Remark 1. Replacing the source $\mathbf{R}$ by any topological space $X$ and the target $\mathbf{R}$ by any Hausdorff topological space $Y$, the same proof as above shows that any continuous map $f : X \to Y$ from a topological space to an Hausdorff topological space has a closed graph.
Remark 2. There are counter-examples to the closedness of the graph is $Y$ is not Hausdorff. ;-)

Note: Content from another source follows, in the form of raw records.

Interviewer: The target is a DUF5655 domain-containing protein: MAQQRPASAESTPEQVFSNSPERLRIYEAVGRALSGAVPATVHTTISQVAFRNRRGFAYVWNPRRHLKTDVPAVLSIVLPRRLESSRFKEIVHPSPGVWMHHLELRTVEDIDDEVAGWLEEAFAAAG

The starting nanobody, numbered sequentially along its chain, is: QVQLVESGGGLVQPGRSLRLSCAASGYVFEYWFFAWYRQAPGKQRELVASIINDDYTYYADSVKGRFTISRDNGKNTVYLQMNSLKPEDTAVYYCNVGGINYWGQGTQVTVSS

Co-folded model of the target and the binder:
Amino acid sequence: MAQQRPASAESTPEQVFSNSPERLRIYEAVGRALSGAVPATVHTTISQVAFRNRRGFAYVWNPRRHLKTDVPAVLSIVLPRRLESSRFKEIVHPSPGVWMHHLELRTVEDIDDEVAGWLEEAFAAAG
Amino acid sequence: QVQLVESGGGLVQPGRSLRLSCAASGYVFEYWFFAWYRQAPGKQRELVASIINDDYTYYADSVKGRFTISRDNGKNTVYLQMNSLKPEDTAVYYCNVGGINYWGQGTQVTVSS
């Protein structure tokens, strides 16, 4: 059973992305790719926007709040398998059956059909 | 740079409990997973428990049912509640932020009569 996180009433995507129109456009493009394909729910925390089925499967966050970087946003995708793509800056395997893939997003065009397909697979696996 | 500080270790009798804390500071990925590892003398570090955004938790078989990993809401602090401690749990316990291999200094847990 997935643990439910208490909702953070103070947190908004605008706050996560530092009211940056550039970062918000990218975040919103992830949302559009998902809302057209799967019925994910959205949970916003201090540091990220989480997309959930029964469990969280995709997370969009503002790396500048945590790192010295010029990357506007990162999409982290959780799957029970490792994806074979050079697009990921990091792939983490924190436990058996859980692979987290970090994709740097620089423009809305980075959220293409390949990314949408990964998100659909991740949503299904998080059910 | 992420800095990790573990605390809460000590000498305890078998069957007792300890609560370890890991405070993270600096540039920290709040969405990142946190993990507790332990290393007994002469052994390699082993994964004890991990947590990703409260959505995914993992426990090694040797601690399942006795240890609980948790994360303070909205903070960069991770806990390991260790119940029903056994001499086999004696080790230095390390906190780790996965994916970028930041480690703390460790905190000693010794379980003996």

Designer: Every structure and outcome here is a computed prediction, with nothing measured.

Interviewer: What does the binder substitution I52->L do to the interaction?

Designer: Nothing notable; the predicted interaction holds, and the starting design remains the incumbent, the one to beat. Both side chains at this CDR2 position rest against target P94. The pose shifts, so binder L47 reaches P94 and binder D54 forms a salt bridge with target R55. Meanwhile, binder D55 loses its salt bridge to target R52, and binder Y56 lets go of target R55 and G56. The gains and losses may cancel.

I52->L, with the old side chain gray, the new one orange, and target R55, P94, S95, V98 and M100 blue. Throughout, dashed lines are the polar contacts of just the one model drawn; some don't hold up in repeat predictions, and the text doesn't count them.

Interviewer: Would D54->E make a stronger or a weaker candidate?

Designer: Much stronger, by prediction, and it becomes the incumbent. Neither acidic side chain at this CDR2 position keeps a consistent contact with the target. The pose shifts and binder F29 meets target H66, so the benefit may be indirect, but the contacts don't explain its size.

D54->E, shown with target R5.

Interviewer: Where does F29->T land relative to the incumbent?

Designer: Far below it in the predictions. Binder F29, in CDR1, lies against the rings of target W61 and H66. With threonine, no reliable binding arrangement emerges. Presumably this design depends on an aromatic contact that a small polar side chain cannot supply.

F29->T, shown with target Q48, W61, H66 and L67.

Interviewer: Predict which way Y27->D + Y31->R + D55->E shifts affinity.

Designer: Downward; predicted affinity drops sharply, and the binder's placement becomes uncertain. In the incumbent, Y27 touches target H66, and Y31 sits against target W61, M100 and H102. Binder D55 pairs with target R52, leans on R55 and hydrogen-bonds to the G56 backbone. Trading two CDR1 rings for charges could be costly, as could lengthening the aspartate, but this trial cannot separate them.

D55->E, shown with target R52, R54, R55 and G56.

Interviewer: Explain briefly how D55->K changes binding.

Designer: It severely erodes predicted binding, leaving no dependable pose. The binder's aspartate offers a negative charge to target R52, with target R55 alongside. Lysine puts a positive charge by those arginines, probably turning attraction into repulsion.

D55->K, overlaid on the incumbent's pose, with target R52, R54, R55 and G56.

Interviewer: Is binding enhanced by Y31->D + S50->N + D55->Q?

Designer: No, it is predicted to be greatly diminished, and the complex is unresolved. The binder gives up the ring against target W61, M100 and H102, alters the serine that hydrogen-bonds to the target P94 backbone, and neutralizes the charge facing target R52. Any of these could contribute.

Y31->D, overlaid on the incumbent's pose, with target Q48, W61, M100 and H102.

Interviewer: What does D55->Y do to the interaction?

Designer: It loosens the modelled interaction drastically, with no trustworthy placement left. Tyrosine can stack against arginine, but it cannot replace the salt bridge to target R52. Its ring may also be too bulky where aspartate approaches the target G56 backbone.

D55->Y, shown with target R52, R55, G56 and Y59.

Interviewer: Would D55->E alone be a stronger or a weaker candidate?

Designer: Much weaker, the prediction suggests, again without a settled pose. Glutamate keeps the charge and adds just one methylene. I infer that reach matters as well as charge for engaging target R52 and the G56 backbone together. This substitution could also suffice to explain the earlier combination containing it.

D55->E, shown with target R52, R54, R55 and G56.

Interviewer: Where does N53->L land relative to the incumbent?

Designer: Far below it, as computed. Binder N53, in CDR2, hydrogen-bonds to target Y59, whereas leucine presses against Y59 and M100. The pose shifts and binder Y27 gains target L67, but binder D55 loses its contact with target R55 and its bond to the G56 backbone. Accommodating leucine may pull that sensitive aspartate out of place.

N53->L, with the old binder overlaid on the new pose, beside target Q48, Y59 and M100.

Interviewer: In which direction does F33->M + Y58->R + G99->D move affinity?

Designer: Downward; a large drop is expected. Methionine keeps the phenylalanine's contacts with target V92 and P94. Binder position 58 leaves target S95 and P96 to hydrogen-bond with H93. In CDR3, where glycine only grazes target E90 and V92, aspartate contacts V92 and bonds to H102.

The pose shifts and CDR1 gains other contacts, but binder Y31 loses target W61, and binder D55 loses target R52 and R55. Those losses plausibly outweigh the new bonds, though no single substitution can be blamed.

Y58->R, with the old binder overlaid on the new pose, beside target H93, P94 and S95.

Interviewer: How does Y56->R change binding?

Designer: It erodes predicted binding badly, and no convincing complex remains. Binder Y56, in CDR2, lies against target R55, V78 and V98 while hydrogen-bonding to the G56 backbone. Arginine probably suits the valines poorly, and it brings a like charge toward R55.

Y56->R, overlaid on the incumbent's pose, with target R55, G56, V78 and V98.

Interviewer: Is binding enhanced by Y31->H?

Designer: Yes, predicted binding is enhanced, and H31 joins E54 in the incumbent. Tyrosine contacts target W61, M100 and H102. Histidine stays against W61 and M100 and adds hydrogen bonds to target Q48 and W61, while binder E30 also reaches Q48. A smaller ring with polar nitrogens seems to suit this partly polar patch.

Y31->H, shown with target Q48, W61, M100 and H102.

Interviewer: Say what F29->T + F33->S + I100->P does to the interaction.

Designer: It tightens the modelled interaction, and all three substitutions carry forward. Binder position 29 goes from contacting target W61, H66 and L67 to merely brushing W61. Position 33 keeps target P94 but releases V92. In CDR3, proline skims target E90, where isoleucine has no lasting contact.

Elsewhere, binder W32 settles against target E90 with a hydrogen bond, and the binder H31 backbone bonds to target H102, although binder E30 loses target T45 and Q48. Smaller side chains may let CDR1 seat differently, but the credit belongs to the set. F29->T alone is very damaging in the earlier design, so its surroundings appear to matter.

Remark 3. If you want to give a proof using that $f$ continuous implies that the inverse image of a closed set in $Y$ is closed in $X$, do like this : as $Y$ is Hausdorff, $\Delta = \{(y,y)\;|\;y\in Y\}$ is closed in $Y\times Y$ (same style of proof as the proof I gave above) and now $G = (f\times \textrm{Id})^{-1}(\Delta)$ is closed, as $\Delta$ is and as $f\times \textrm{Id} : X\times Y\to Y\times Y$ defined by $(x,y)\mapsto (f(x),y)$ is continuous.
A: Almost, but better to start the argument with a general convergent sequence $(x_n,y_n)\rightarrow (x,y)$ and then write $y_n$ as $f(x_n)$ to show $y_n$ converges to $f(x)$.  Then conclude $(x_n,y_n)$ converges to $(x,f(x))$ which is in $G$ and therefore an arbitrary sequence in $G$ that converges, converges in $G$.  Therefore $G$ is closed.
A: Define at first $F:\mathbb R^2 \rightarrow \mathbb R$,$F(x,y)=f(x)-y$.
Next note that $F$ is continuous (because $f$ and "+" are continuous)
Then the graph is exactly the inverse image of $\{0\}\in \mathbb R$, hence
the graph is closed as an inverse image of a closed set under a continuous function.